=== Begin Enclosure ===

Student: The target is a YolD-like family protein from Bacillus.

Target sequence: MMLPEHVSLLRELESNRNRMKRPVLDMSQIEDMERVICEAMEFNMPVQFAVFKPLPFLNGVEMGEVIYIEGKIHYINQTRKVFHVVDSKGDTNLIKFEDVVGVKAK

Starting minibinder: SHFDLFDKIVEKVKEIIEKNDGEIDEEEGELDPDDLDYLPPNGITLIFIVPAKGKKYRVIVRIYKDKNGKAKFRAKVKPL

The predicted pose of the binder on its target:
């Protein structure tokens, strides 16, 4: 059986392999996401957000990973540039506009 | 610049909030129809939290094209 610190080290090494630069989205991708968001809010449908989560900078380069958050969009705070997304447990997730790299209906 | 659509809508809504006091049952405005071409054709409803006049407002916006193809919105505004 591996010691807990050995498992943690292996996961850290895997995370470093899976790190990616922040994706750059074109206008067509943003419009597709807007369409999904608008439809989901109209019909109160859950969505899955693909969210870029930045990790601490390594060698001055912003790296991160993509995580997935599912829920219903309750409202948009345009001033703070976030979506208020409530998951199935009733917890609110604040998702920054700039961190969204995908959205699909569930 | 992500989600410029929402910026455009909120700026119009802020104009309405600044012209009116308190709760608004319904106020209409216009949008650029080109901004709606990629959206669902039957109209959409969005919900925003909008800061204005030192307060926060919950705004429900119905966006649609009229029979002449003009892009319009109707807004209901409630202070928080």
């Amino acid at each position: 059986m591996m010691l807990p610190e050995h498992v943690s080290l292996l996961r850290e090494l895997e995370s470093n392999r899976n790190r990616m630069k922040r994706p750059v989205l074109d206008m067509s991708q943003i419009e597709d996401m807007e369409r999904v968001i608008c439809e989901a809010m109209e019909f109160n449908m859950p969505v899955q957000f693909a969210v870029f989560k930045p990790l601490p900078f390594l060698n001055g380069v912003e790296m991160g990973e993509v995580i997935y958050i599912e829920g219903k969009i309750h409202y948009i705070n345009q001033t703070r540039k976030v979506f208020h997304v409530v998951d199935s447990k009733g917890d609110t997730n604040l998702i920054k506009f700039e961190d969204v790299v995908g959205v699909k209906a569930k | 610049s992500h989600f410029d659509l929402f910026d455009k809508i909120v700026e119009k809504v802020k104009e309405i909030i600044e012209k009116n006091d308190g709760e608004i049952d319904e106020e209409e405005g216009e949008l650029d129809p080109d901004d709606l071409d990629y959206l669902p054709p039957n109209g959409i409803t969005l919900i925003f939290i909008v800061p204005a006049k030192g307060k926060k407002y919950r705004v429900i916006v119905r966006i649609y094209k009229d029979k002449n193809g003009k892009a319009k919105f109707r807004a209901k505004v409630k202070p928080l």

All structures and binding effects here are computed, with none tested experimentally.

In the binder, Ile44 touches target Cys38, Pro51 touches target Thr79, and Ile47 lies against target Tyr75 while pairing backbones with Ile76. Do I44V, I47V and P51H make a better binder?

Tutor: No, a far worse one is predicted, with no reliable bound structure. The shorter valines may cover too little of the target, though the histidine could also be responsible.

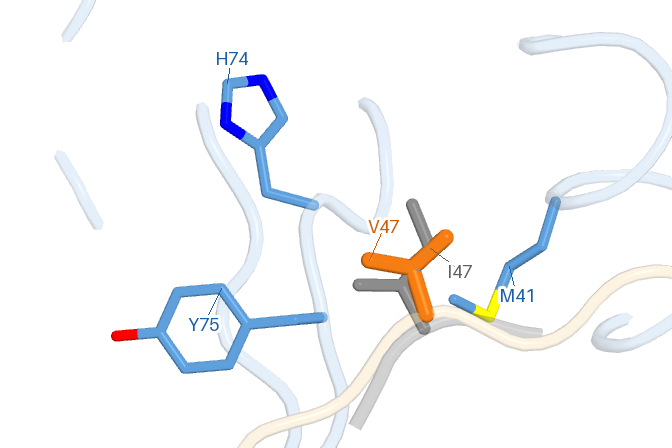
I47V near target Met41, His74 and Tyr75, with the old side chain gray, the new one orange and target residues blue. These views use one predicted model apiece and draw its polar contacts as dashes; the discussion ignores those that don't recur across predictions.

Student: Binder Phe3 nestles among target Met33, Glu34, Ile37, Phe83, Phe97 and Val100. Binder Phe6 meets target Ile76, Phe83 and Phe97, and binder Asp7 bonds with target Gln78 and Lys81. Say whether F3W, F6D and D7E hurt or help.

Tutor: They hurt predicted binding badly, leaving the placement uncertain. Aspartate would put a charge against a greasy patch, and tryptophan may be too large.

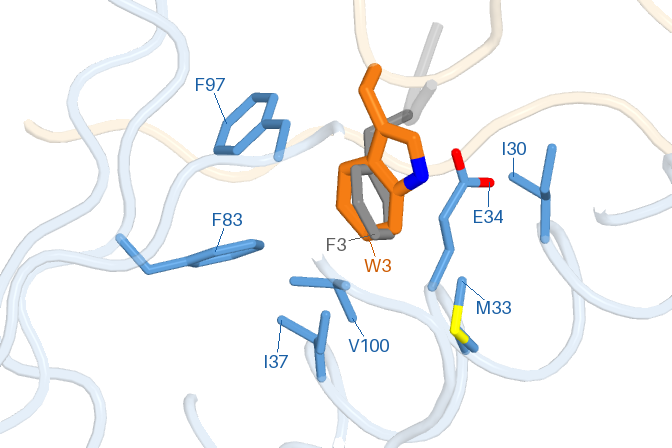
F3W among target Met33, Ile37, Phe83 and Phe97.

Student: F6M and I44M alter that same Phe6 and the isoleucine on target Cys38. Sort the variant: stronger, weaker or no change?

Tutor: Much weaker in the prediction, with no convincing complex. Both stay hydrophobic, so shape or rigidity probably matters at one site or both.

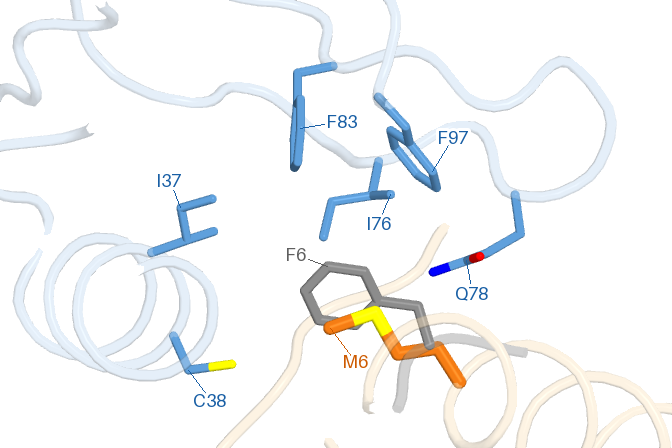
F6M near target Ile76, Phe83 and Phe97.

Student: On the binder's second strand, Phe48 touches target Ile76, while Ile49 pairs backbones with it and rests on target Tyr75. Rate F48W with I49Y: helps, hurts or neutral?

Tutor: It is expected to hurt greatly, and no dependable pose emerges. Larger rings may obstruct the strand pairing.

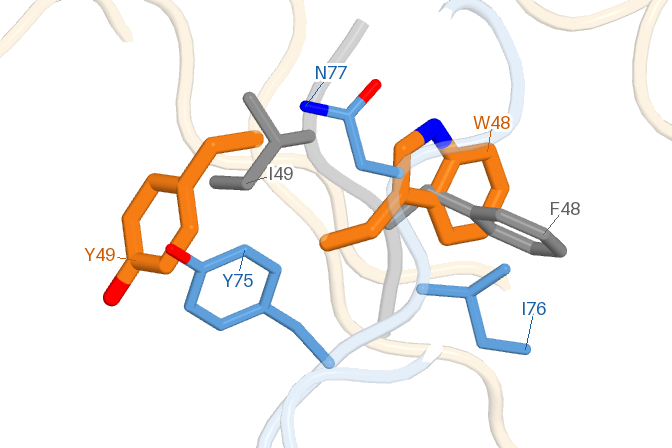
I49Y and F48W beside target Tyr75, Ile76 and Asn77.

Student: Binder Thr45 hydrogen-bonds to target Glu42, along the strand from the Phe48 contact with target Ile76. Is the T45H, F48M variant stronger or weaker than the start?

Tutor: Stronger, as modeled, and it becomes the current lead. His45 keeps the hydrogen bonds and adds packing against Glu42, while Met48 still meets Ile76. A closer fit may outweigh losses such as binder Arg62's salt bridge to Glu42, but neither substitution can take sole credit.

=== End Enclosure ===

== WHAT THE EXERCISE ASKS ==
Could you please copy the lines above exactly, beginning at the first and ending at the line that contains "The predicted pose"?

== EXERCISE RESULT ==
Student: The target is a YolD-like family protein from Bacillus.

Target sequence: MMLPEHVSLLRELESNRNRMKRPVLDMSQIEDMERVICEAMEFNMPVQFAVFKPLPFLNGVEMGEVIYIEGKIHYINQTRKVFHVVDSKGDTNLIKFEDVVGVKAK

Starting minibinder: SHFDLFDKIVEKVKEIIEKNDGEIDEEEGELDPDDLDYLPPNGITLIFIVPAKGKKYRVIVRIYKDKNGKAKFRAKVKPL

The predicted pose of the binder on its target:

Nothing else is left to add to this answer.